Another crazy one would be when I posted a screencap of an article about COVID. Before things got severe and no one was taking it seriosuly at that point. So many people trolled my ass and there were so many racist ass comments. Everyone was like, "No one's going to die unless you're 30," and that was the worst thing the media could've told people because everyone was so reckless. I remember responding to someone by saying, "Are you a scientist? Are you a doctor?" And you know you can't challenge white people on the internet like that. This guy kept going back and forth and then other people jumped in. Sometimes I don't even have to jump in because other people will jump in before I've even see the comment. I think I ended up posting a photo of him and the rude comment he made—and then he DM'ed saying I was pussy for posting his photo! The trolls forget that they're on the internet too! They feel untouchable. You are literally trolling me on a public account with your photo on it and your last name! I remember this one white girl came for me. She tried it! She was like sixteen, and all it took was a little Facebook moment. I had to ask her, does the principal at this school know that you're harrassing black women like this on the internet? I knew she was shook too by how quick she deleted her comment. I'm lucky that I have the backbone for this type of shit, but unfortunately that isn't the case for a lot of people on the internet. A lot of people aren't built for trolls. But I do have to play it safe, I don't tell people to kill themselves. I'm not savage, this account will get deleted—you can't say certain things on the internet, the FBI will show up. No matter how lighthearted it seems.

 

What are your top three tips to being a bad bitch?

 

You have to be a Barb, that's one.

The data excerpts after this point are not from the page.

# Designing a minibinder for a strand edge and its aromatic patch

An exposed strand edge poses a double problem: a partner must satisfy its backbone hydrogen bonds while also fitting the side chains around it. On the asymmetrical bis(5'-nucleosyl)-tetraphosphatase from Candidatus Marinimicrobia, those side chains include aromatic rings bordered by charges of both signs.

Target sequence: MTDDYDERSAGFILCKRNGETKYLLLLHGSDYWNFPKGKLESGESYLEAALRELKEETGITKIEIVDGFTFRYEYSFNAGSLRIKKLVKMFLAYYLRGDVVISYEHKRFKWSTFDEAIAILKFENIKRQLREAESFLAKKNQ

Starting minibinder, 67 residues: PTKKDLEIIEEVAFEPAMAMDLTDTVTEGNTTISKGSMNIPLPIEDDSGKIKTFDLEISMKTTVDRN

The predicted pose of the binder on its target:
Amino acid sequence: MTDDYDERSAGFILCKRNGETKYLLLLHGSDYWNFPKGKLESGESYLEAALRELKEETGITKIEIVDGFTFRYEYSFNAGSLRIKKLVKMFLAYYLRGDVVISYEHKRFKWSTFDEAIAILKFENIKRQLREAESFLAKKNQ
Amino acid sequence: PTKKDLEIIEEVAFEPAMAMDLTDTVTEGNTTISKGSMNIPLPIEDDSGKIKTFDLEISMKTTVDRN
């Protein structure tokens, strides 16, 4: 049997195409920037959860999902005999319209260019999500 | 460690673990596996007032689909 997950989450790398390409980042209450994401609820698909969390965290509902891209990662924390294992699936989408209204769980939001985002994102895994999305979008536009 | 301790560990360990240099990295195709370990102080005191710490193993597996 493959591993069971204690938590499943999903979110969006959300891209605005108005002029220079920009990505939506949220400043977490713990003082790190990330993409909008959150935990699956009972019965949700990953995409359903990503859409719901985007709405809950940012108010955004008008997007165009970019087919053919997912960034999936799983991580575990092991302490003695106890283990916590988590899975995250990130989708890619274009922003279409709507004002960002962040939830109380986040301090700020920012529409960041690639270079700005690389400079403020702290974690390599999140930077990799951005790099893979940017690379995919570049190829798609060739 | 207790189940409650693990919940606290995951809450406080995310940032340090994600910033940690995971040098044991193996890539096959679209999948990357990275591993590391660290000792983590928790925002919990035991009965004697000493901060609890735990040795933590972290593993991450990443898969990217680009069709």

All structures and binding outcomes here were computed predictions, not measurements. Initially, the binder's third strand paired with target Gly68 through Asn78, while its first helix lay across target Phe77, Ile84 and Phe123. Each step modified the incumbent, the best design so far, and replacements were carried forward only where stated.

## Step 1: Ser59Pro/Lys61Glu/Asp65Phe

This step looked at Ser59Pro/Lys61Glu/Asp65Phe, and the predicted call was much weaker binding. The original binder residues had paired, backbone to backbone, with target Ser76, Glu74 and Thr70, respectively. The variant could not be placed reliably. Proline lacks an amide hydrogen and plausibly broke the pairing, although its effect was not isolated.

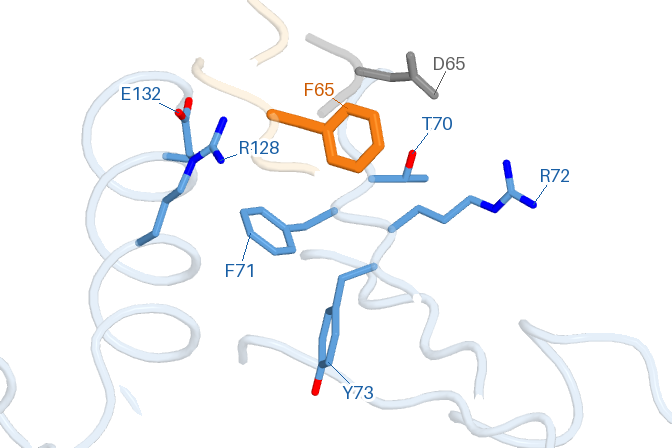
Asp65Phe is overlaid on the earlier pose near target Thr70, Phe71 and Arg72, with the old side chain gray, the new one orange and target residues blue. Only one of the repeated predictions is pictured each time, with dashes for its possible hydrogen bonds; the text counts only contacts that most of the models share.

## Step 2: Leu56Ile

Sometimes I'll have a sad day and listen to a Nicki verse or feature and just scream, "Period!" The second thing is you can’t overthink, and you have to believe in the decisions you make AKA believe in yourself. I sound crazy, but it's true! And the third one would be to take care of yourself. Mental health is crazy out here, and it's even crazier because of Instagram. It's especially crazy if you live in a Metropolitan city, and you're constanly seeing people who have more than you. None of that shit matters. I remember being so stressed because I couldn't afford things, and that's why I wasn't noticeable—I would just wear sweatpants. The most generic clothing. I thought that that mattered, but it doesn't. Personality always wins.

 

The year is 2065. Your grandchildren are sitting on your lap and one of them asks you, “Grandma, what was the year 2020 like?” What do you reply?

 

Girl that was the year I got curved during quarantine. I probably won the gold medal for getting curved.